What to produce
Go through the records below and show every line with the string "sequence".

Dataset

--- START ---

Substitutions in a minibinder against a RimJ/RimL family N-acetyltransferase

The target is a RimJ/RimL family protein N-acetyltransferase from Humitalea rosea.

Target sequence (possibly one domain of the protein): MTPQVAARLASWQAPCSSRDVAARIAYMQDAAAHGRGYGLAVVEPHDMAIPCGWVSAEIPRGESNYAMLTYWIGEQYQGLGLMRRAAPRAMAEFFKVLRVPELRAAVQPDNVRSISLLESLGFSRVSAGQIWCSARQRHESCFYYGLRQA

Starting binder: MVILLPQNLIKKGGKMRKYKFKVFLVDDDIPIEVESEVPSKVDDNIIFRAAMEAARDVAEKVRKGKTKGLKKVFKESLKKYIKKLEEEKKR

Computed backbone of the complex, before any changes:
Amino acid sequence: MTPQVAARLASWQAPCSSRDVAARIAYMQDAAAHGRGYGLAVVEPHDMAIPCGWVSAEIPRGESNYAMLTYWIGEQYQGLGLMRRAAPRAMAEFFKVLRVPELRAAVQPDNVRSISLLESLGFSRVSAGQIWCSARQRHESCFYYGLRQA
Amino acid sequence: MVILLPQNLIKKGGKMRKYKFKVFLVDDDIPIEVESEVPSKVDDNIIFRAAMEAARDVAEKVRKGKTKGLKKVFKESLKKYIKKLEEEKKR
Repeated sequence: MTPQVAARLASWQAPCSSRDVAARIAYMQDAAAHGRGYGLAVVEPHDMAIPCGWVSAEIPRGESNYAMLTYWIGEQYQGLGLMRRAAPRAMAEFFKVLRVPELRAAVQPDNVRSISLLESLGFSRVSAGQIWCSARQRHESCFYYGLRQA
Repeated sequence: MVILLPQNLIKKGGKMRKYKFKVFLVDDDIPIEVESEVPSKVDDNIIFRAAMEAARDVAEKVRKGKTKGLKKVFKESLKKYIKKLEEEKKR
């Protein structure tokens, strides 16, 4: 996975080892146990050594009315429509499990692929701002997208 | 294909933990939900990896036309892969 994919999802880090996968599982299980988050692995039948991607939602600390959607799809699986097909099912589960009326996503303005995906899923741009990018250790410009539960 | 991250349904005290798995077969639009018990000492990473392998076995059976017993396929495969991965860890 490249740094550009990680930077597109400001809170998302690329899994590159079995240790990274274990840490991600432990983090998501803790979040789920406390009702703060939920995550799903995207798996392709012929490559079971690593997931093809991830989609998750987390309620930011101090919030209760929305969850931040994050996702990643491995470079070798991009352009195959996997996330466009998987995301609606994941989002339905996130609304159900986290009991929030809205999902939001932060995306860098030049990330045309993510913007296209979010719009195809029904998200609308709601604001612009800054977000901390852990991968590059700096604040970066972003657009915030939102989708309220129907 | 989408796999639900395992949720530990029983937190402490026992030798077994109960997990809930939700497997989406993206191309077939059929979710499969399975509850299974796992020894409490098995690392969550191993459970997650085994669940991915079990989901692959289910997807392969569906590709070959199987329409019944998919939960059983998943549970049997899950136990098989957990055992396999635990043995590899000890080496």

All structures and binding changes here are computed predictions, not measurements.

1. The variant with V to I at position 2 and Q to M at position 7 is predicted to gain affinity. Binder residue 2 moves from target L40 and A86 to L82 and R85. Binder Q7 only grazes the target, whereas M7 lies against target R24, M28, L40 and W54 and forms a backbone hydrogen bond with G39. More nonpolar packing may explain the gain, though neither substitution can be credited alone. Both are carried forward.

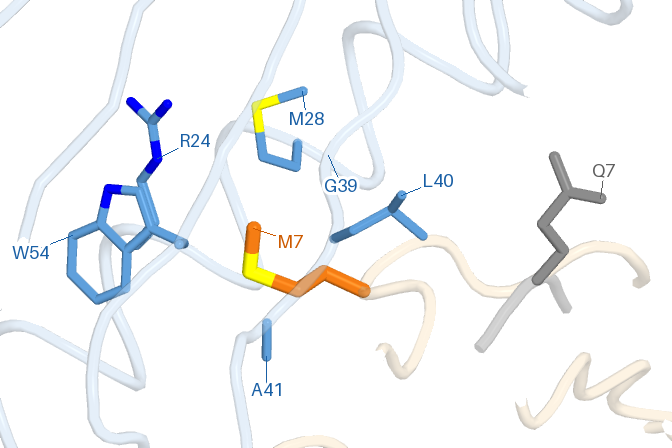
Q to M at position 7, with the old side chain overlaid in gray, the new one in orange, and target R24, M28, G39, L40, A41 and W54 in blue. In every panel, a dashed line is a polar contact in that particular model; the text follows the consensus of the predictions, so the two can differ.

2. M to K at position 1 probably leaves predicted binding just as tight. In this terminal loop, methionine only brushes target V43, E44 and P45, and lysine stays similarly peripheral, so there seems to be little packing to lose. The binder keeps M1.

--- END ---

Response to this exercise
Target sequence (possibly one domain of the protein): MTPQVAARLASWQAPCSSRDVAARIAYMQDAAAHGRGYGLAVVEPHDMAIPCGWVSAEIPRGESNYAMLTYWIGEQYQGLGLMRRAAPRAMAEFFKVLRVPELRAAVQPDNVRSISLLESLGFSRVSAGQIWCSARQRHESCFYYGLRQA
Amino acid sequence: MTPQVAARLASWQAPCSSRDVAARIAYMQDAAAHGRGYGLAVVEPHDMAIPCGWVSAEIPRGESNYAMLTYWIGEQYQGLGLMRRAAPRAMAEFFKVLRVPELRAAVQPDNVRSISLLESLGFSRVSAGQIWCSARQRHESCFYYGLRQA
Amino acid sequence: MVILLPQNLIKKGGKMRKYKFKVFLVDDDIPIEVESEVPSKVDDNIIFRAAMEAARDVAEKVRKGKTKGLKKVFKESLKKYIKKLEEEKKR
Repeated sequence: MTPQVAARLASWQAPCSSRDVAARIAYMQDAAAHGRGYGLAVVEPHDMAIPCGWVSAEIPRGESNYAMLTYWIGEQYQGLGLMRRAAPRAMAEFFKVLRVPELRAAVQPDNVRSISLLESLGFSRVSAGQIWCSARQRHESCFYYGLRQA
Repeated sequence: MVILLPQNLIKKGGKMRKYKFKVFLVDDDIPIEVESEVPSKVDDNIIFRAAMEAARDVAEKVRKGKTKGLKKVFKESLKKYIKKLEEEKKR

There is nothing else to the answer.